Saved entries
⁂

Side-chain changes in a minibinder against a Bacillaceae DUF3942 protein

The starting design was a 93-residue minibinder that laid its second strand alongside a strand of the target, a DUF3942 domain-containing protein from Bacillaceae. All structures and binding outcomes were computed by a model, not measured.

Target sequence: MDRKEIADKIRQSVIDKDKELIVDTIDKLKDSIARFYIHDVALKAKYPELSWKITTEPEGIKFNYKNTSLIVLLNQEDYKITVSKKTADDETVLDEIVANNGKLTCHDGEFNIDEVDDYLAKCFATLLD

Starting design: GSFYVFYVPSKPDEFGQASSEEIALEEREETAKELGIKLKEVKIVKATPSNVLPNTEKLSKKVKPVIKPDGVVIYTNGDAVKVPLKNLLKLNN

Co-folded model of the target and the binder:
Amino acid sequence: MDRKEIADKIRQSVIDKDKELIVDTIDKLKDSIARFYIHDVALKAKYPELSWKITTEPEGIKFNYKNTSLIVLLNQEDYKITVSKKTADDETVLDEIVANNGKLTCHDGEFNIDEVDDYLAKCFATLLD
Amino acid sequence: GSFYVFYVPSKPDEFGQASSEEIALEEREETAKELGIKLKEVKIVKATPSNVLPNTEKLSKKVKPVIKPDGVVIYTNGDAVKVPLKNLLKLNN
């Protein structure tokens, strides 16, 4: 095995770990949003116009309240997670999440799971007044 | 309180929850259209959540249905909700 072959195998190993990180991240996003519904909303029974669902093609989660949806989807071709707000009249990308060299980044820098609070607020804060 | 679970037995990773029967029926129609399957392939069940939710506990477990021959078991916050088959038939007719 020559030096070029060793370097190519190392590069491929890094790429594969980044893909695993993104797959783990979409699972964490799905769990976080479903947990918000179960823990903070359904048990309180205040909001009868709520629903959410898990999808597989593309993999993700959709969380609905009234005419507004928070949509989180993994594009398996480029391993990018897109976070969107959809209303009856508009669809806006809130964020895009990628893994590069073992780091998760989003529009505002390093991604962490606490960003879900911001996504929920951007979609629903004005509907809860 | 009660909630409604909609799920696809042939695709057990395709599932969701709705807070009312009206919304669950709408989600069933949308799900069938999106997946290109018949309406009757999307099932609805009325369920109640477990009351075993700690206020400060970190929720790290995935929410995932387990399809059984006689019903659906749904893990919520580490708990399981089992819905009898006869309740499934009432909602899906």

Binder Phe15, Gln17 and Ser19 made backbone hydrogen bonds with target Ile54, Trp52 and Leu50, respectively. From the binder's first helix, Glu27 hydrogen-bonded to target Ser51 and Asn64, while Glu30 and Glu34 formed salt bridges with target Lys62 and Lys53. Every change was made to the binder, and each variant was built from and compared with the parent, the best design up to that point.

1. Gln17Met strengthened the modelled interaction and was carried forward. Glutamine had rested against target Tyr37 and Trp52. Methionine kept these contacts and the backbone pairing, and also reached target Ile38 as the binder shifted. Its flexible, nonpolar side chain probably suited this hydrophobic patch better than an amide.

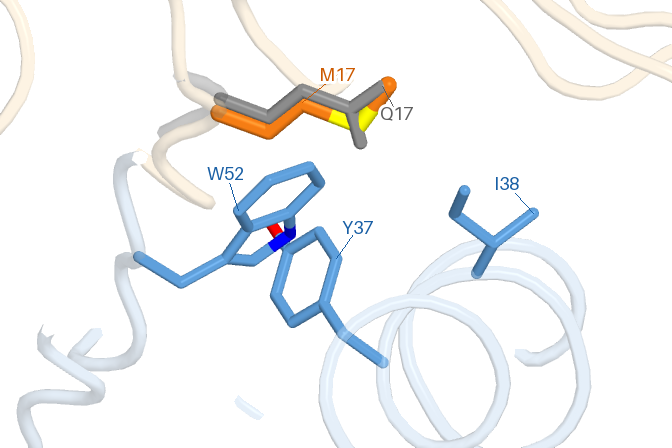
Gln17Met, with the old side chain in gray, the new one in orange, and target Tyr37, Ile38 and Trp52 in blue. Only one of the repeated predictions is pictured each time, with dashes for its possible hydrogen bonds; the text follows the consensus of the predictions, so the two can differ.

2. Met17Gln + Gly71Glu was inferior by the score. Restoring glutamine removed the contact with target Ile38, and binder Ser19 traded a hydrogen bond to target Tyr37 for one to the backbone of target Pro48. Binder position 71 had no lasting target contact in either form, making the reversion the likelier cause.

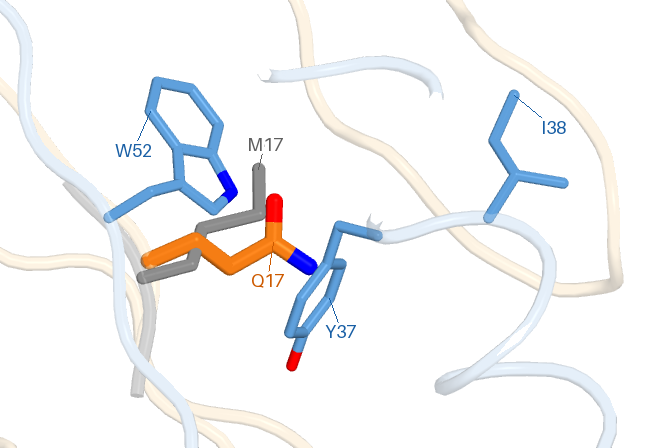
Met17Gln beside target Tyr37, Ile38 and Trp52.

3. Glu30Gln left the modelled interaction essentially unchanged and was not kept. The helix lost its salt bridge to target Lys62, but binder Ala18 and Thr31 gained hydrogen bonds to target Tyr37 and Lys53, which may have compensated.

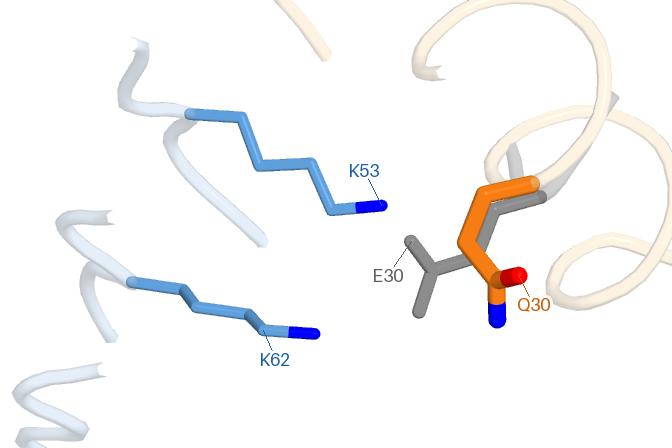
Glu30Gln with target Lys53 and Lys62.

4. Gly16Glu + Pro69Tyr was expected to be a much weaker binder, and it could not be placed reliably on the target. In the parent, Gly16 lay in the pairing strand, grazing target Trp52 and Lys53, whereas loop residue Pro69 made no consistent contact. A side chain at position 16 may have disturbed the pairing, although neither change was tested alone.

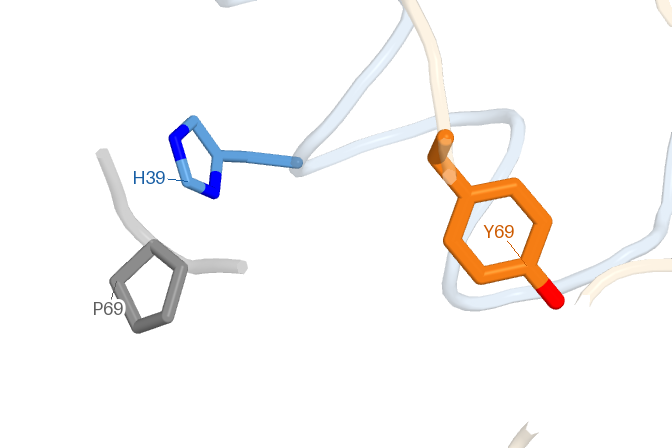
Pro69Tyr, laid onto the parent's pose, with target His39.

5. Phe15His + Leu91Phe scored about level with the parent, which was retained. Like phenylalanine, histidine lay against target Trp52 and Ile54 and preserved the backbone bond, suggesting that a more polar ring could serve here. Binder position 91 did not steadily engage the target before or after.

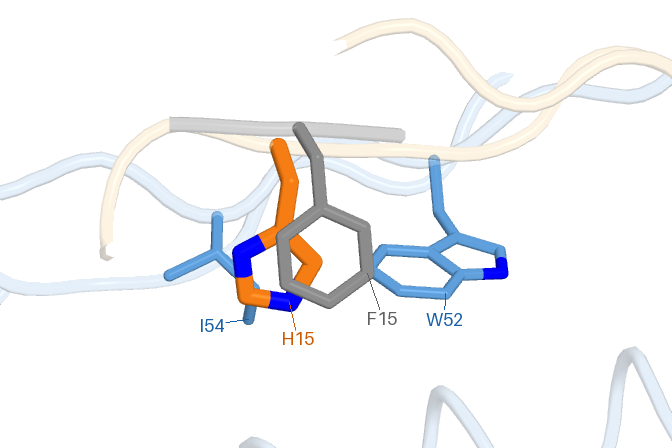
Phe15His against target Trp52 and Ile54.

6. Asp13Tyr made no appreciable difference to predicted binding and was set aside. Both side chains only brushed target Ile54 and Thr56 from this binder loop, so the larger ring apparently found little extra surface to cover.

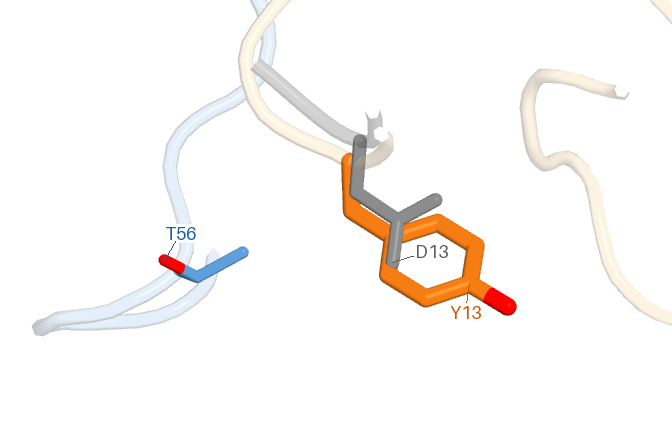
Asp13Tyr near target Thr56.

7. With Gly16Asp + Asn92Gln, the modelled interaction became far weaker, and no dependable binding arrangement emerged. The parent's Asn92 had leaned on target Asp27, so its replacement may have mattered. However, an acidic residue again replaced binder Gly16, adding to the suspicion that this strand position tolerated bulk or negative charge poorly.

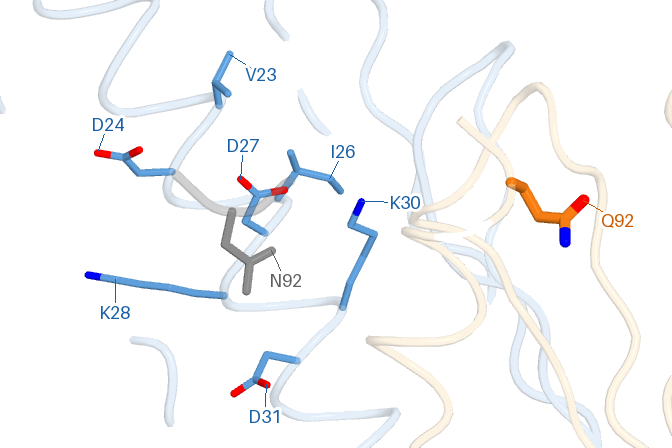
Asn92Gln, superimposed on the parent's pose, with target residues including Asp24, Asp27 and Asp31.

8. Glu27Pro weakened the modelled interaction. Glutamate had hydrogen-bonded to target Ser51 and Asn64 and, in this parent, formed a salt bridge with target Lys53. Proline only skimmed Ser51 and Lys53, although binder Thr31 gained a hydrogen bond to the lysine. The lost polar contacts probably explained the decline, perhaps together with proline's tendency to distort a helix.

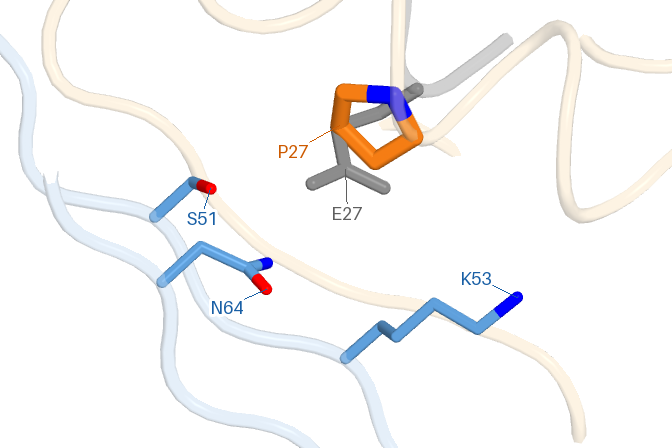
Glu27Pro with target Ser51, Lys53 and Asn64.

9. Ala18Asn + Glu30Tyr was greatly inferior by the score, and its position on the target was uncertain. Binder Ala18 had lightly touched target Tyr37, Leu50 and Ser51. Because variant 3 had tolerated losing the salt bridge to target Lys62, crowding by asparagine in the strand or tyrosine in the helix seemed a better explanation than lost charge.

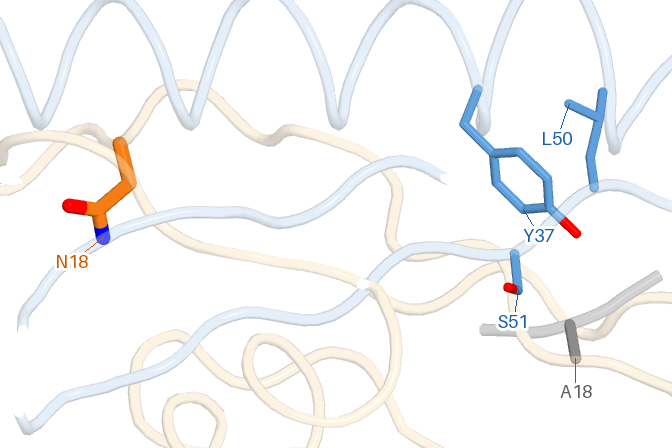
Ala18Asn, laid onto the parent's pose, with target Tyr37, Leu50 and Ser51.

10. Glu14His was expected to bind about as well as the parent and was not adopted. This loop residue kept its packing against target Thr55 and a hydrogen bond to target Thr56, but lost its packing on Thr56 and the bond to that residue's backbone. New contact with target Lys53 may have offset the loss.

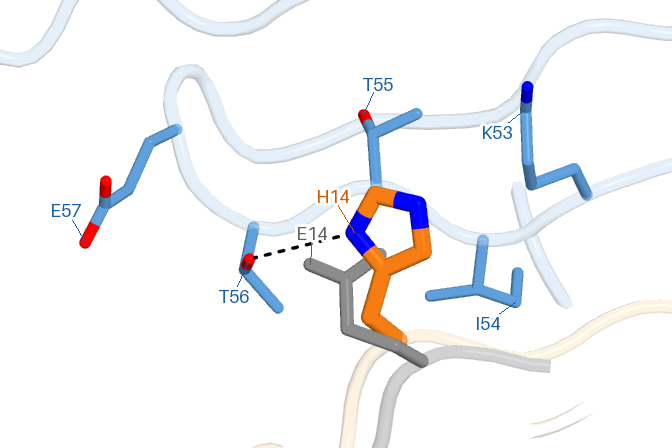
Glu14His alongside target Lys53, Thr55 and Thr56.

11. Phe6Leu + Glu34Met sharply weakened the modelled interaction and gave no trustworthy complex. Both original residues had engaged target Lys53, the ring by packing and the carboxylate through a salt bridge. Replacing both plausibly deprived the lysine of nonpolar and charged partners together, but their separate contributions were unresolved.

⁂

— YOUR INSTRUCTIONS —
Copy out each line of the data that includes the string "from".

— EXPECTED ANSWER —
The starting design was a 93-residue minibinder that laid its second strand alongside a strand of the target, a DUF3942 domain-containing protein from Bacillaceae. All structures and binding outcomes were computed by a model, not measured.
Binder Phe15, Gln17 and Ser19 made backbone hydrogen bonds with target Ile54, Trp52 and Leu50, respectively. From the binder's first helix, Glu27 hydrogen-bonded to target Ser51 and Asn64, while Glu30 and Glu34 formed salt bridges with target Lys62 and Lys53. Every change was made to the binder, and each variant was built from and compared with the parent, the best design up to that point.
6. Asp13Tyr made no appreciable difference to predicted binding and was set aside. Both side chains only brushed target Ile54 and Thr56 from this binder loop, so the larger ring apparently found little extra surface to cover.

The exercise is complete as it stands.